Mercury wet deposition was measured at an urban/suburban site in eastern central New Jersey (New Brunswick) and at a rural site in northwestern New Jersey (Belvidere). Volume-weighted mean mercury concentrations in precipitation were greater in New Brunswick (11 ng L-1) than Belvidere (8.6 ng L-1) and exhibited seasonality with highest concentrations in the summer. Over a seven year period (1999-2002 from Zhuang 2004, plus 2003-2006 from this study), mercury concentrations in New Brunswick precipitation decreased at a rate of 0.2 µg m-2 y-1, while over a three year period (2002-2005) in Belvidere, mercury concentrations were constant. Annual wet deposition fluxes for New Brunswick and Belvidere were 12 and 11 µg m-2 y-1 respectively, similar to previous estimates for New Jersey. No patterns were observed between Hg and other analyzed trace metals. Meteorological conditions also did not correlate, indicating local and regional sources.
In situ estimates of sediment-air mercury volatilization fluxes were an order of magnitude higher at the Secaucus High School Marsh (-375 to +677 ng m-2 h-1) than at the Great Bay estuary (-34 to +81 ng m-2 h-1). Mercury volatilization fluxes were positively correlated with solar radiation at the Great Bay estuary but only on one out of six sampling days in Secaucus, potentially a result of tides. Areally averaged annual mercury emissions from Secaucus (0.06 kg y-1) are much lower than those from industrial sources in New Jersey, but preliminary scaling up of mercury emissions estimated for the much larger Great Bay estuary (13 kg y-1) indicate that it is comparable to minor industrial sources in the State.
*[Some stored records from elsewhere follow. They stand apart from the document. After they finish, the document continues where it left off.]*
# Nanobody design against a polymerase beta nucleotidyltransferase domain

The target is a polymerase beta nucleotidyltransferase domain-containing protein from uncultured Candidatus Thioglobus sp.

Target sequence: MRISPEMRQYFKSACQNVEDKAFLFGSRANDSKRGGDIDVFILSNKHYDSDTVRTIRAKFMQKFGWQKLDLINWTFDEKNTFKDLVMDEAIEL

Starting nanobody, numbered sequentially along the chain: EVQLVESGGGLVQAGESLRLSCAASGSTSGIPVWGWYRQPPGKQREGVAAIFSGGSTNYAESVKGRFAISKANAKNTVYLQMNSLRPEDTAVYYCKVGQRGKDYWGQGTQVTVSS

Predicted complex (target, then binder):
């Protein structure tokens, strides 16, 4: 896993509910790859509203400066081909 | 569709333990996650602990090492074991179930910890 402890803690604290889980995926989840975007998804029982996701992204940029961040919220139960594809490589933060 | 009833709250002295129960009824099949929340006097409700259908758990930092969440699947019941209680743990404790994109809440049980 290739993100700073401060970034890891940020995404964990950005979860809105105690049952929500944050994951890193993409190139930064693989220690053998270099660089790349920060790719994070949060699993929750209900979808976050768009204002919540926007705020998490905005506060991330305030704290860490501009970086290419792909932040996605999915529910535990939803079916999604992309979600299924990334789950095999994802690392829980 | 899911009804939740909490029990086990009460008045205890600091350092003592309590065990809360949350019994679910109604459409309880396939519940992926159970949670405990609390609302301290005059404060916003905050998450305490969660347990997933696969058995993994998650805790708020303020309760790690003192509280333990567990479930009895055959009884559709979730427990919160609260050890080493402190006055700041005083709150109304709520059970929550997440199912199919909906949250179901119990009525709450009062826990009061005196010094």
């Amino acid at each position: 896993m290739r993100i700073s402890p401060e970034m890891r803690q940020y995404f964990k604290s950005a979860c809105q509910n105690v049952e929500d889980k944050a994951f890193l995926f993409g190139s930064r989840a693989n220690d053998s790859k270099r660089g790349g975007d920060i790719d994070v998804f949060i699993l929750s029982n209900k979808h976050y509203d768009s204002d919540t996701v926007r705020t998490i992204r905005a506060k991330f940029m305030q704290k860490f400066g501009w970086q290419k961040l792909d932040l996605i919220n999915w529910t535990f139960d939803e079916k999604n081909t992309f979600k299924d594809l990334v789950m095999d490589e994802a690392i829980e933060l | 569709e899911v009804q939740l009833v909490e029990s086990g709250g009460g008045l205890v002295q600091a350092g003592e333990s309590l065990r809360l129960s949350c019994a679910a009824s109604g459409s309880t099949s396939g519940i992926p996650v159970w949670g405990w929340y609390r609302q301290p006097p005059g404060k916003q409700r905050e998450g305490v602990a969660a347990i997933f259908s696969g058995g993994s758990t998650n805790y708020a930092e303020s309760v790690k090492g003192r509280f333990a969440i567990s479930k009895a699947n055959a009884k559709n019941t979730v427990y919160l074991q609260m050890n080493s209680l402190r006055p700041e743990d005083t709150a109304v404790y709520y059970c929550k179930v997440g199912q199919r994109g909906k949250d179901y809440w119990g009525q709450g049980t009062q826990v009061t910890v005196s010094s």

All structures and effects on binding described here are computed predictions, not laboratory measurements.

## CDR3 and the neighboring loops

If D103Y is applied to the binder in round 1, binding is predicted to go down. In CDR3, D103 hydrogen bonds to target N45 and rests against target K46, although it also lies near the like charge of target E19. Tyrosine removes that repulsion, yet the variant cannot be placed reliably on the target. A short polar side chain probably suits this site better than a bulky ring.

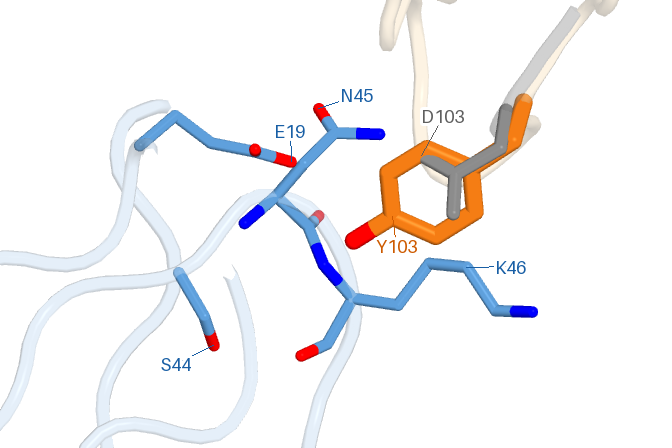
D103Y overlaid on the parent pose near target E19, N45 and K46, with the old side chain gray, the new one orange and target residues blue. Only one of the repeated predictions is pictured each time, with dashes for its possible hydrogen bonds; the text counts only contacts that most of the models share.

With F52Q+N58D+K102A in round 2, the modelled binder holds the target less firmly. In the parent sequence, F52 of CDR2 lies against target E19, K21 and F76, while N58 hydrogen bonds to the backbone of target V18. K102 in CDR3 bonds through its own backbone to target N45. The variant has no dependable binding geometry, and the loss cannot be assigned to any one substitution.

Laboratory flux chamber experiments showed that photochemistry is more important in sediment-air mercury volatilization than other physicochemical sediment characteristics. In the light, mercury flux from sediments was up to 50 times larger than in the dark, with the greatest emissions observed during visible + UV treatments, as observed in the natural environment.